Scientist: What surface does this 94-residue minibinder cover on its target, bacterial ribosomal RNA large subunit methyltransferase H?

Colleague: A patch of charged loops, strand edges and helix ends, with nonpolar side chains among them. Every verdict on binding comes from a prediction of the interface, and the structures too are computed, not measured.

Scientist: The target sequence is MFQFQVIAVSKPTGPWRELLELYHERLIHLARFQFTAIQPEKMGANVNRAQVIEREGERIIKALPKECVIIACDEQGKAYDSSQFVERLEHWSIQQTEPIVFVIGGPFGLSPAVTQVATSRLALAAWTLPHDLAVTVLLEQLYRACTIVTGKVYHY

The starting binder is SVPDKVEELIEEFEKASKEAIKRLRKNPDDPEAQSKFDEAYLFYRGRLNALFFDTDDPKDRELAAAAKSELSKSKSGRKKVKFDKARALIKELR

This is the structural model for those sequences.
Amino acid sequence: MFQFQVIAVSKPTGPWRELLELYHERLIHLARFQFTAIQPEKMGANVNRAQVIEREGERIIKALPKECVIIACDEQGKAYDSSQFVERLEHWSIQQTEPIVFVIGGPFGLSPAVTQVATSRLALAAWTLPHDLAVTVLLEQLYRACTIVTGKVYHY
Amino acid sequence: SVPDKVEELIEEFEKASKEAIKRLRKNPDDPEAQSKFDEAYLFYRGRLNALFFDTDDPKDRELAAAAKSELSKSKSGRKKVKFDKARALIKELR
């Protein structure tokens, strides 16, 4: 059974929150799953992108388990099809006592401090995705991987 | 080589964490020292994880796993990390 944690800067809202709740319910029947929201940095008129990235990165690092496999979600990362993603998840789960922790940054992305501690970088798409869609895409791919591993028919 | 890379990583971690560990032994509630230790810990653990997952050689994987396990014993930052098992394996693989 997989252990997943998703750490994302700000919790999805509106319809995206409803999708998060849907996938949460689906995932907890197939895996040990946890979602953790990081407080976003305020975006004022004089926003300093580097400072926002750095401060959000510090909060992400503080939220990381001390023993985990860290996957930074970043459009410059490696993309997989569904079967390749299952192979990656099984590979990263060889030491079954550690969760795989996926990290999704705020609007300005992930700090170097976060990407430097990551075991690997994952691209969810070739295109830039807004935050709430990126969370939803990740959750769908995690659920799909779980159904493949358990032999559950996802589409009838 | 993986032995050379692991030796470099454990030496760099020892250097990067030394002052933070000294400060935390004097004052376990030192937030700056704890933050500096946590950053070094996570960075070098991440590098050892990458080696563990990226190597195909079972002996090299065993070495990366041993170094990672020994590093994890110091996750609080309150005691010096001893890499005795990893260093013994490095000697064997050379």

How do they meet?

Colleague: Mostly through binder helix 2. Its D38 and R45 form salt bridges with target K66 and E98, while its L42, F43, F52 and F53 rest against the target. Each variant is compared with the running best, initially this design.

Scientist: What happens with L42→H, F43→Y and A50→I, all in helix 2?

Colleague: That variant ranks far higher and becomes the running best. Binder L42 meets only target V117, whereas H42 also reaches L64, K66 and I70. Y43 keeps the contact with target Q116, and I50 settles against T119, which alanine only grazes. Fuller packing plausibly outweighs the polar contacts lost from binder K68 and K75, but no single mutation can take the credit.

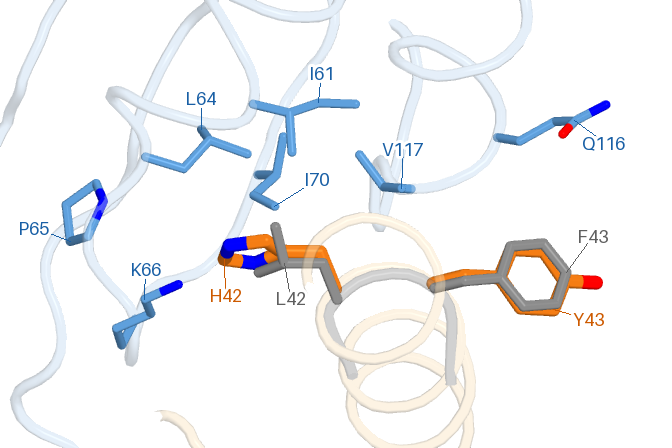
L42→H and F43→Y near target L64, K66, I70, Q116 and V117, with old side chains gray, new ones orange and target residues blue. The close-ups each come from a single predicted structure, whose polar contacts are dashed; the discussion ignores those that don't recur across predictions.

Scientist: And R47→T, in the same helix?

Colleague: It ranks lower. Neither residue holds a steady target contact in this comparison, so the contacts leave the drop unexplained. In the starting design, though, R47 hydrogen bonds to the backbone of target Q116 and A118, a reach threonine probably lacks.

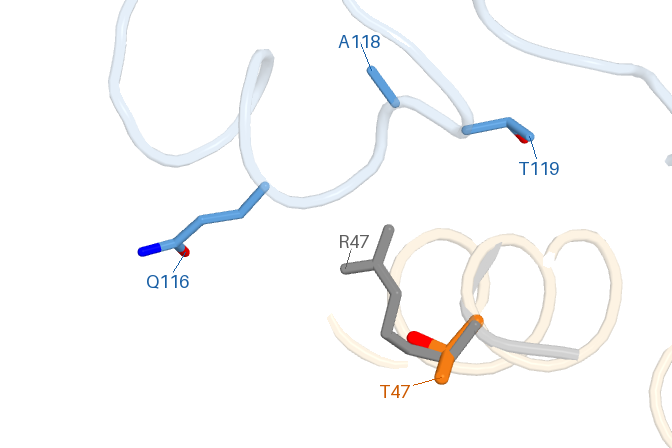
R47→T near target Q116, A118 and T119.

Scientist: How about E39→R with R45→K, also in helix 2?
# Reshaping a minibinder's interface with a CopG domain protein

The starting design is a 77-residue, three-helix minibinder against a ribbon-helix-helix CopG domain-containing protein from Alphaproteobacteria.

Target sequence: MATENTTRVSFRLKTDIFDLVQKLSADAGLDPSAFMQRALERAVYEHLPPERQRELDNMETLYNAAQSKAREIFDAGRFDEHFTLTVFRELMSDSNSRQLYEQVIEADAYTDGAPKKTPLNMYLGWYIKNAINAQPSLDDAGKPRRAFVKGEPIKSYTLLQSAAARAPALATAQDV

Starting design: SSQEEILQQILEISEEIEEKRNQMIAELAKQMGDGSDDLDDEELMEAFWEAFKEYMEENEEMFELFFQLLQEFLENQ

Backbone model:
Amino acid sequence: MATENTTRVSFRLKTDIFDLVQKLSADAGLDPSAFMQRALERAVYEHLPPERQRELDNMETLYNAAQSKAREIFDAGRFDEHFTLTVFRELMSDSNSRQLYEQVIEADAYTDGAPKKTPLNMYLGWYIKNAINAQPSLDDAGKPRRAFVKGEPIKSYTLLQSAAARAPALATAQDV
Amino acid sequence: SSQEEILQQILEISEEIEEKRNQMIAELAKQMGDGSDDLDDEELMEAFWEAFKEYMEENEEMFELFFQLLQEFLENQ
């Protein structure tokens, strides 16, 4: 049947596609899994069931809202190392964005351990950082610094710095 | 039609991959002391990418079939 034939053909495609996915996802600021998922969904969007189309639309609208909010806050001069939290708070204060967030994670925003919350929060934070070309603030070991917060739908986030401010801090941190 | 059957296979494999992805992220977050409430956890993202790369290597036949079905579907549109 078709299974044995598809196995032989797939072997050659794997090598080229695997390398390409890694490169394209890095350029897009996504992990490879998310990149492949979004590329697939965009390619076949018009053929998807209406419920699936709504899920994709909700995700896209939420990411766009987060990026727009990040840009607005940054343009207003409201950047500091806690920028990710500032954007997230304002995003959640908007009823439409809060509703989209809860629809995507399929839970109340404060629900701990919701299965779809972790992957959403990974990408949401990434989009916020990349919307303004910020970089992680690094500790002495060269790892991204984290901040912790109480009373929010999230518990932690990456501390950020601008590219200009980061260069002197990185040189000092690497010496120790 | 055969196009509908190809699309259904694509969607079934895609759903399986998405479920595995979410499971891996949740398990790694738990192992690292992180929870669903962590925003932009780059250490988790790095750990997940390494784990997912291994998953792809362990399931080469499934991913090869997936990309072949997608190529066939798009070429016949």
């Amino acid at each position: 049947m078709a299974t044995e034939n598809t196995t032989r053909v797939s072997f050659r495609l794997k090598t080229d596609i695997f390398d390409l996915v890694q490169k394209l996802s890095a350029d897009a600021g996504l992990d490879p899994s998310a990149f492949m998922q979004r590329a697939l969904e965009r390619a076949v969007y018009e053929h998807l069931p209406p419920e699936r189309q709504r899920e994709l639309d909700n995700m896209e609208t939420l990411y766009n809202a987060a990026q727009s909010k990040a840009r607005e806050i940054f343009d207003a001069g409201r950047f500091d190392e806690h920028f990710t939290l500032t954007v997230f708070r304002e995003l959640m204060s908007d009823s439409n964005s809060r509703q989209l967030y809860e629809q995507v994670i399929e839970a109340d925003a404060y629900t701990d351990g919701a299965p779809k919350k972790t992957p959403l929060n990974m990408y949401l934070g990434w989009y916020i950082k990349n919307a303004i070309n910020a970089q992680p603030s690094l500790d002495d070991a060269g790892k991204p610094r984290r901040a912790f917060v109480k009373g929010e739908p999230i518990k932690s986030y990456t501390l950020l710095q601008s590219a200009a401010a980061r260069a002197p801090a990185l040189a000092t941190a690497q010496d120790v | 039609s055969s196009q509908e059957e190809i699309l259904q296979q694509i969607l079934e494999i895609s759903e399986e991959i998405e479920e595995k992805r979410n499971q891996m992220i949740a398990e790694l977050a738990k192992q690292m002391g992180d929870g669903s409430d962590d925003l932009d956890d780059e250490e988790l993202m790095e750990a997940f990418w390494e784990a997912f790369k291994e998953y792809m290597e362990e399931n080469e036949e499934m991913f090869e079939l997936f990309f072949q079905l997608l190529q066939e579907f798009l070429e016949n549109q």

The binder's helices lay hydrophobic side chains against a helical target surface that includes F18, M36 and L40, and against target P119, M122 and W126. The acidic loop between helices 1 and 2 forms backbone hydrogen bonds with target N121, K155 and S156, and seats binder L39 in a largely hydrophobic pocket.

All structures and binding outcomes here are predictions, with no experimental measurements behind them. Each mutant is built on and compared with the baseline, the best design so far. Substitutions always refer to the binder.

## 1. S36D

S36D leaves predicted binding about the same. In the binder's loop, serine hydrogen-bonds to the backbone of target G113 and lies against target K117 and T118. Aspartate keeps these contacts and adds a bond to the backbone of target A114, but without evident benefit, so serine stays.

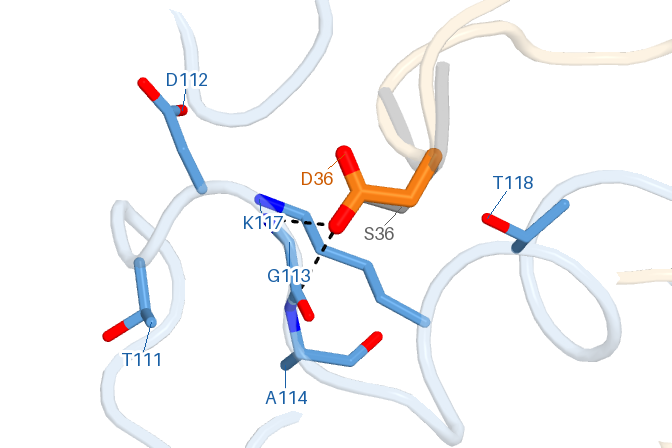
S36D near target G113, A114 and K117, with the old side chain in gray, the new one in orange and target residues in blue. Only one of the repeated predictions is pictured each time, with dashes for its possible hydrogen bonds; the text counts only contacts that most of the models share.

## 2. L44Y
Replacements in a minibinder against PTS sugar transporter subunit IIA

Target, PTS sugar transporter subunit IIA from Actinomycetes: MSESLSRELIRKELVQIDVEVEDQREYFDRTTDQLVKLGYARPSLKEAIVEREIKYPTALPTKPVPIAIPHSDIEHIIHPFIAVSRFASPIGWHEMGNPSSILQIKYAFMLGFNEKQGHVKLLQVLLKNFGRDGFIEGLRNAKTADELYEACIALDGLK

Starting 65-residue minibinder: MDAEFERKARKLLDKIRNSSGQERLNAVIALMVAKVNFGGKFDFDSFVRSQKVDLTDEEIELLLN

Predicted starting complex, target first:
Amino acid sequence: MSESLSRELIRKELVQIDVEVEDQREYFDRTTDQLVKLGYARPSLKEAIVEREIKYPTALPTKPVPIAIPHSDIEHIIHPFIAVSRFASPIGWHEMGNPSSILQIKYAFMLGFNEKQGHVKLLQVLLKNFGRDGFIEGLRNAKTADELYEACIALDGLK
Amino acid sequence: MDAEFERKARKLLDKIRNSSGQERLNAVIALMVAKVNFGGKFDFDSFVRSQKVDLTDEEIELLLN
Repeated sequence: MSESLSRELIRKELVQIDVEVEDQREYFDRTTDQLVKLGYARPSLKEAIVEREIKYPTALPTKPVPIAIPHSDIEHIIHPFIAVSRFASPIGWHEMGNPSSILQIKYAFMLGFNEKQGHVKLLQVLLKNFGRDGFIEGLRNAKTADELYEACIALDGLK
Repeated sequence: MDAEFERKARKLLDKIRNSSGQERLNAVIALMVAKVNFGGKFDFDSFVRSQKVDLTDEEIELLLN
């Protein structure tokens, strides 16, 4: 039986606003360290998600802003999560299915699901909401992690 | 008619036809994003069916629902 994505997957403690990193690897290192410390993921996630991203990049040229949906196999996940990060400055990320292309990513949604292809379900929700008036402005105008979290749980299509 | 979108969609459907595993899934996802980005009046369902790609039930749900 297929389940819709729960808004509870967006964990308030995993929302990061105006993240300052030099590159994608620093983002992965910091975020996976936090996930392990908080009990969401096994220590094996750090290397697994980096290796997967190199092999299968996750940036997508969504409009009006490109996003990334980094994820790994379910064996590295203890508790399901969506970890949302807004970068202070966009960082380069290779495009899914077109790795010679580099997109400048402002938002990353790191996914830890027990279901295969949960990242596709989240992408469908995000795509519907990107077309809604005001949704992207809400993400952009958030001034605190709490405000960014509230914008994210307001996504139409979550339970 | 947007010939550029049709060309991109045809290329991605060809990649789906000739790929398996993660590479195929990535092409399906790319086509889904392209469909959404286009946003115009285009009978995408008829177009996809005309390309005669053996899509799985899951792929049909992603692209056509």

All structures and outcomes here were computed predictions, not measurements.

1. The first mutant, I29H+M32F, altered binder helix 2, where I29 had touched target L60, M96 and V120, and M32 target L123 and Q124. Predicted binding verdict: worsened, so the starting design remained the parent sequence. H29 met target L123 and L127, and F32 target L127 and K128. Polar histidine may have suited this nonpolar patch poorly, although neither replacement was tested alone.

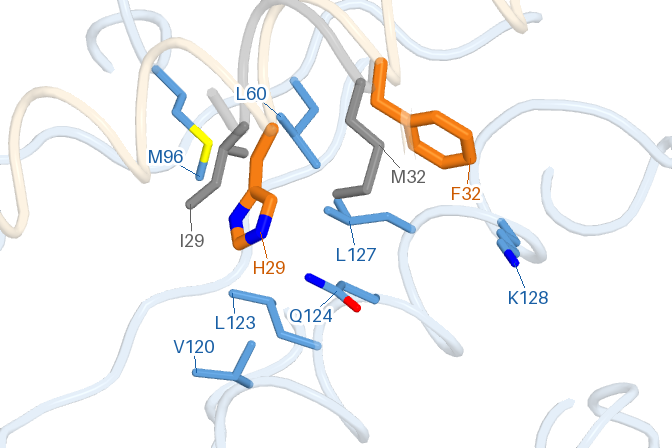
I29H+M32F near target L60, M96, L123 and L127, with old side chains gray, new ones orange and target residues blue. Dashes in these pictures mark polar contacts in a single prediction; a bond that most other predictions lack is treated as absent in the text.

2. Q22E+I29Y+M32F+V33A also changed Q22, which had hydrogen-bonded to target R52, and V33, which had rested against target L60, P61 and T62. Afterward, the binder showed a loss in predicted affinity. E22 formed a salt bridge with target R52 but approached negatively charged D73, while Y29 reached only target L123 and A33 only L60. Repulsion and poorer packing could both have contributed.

^^^^^^^^

**WHAT THE EXERCISE ASKS:** Copy out whichever lines of the listing contain the word "MATENTTRVSFRLKTDIFDLVQKLSADAGLDPSAFMQRALERAVYEHLPPERQRELDNMETLYNAAQSKAREIFDAGRFDEHFTLTVFRELMSDSNSRQLYEQVIEADAYTDGAPKKTPLNMYLGWYIKNAINAQPSLDDAGKPRRAFVKGEPIKSYTLLQSAAARAPALATAQDV".

**WRITTEN SOLUTION:**
Target sequence: MATENTTRVSFRLKTDIFDLVQKLSADAGLDPSAFMQRALERAVYEHLPPERQRELDNMETLYNAAQSKAREIFDAGRFDEHFTLTVFRELMSDSNSRQLYEQVIEADAYTDGAPKKTPLNMYLGWYIKNAINAQPSLDDAGKPRRAFVKGEPIKSYTLLQSAAARAPALATAQDV
Amino acid sequence: MATENTTRVSFRLKTDIFDLVQKLSADAGLDPSAFMQRALERAVYEHLPPERQRELDNMETLYNAAQSKAREIFDAGRFDEHFTLTVFRELMSDSNSRQLYEQVIEADAYTDGAPKKTPLNMYLGWYIKNAINAQPSLDDAGKPRRAFVKGEPIKSYTLLQSAAARAPALATAQDV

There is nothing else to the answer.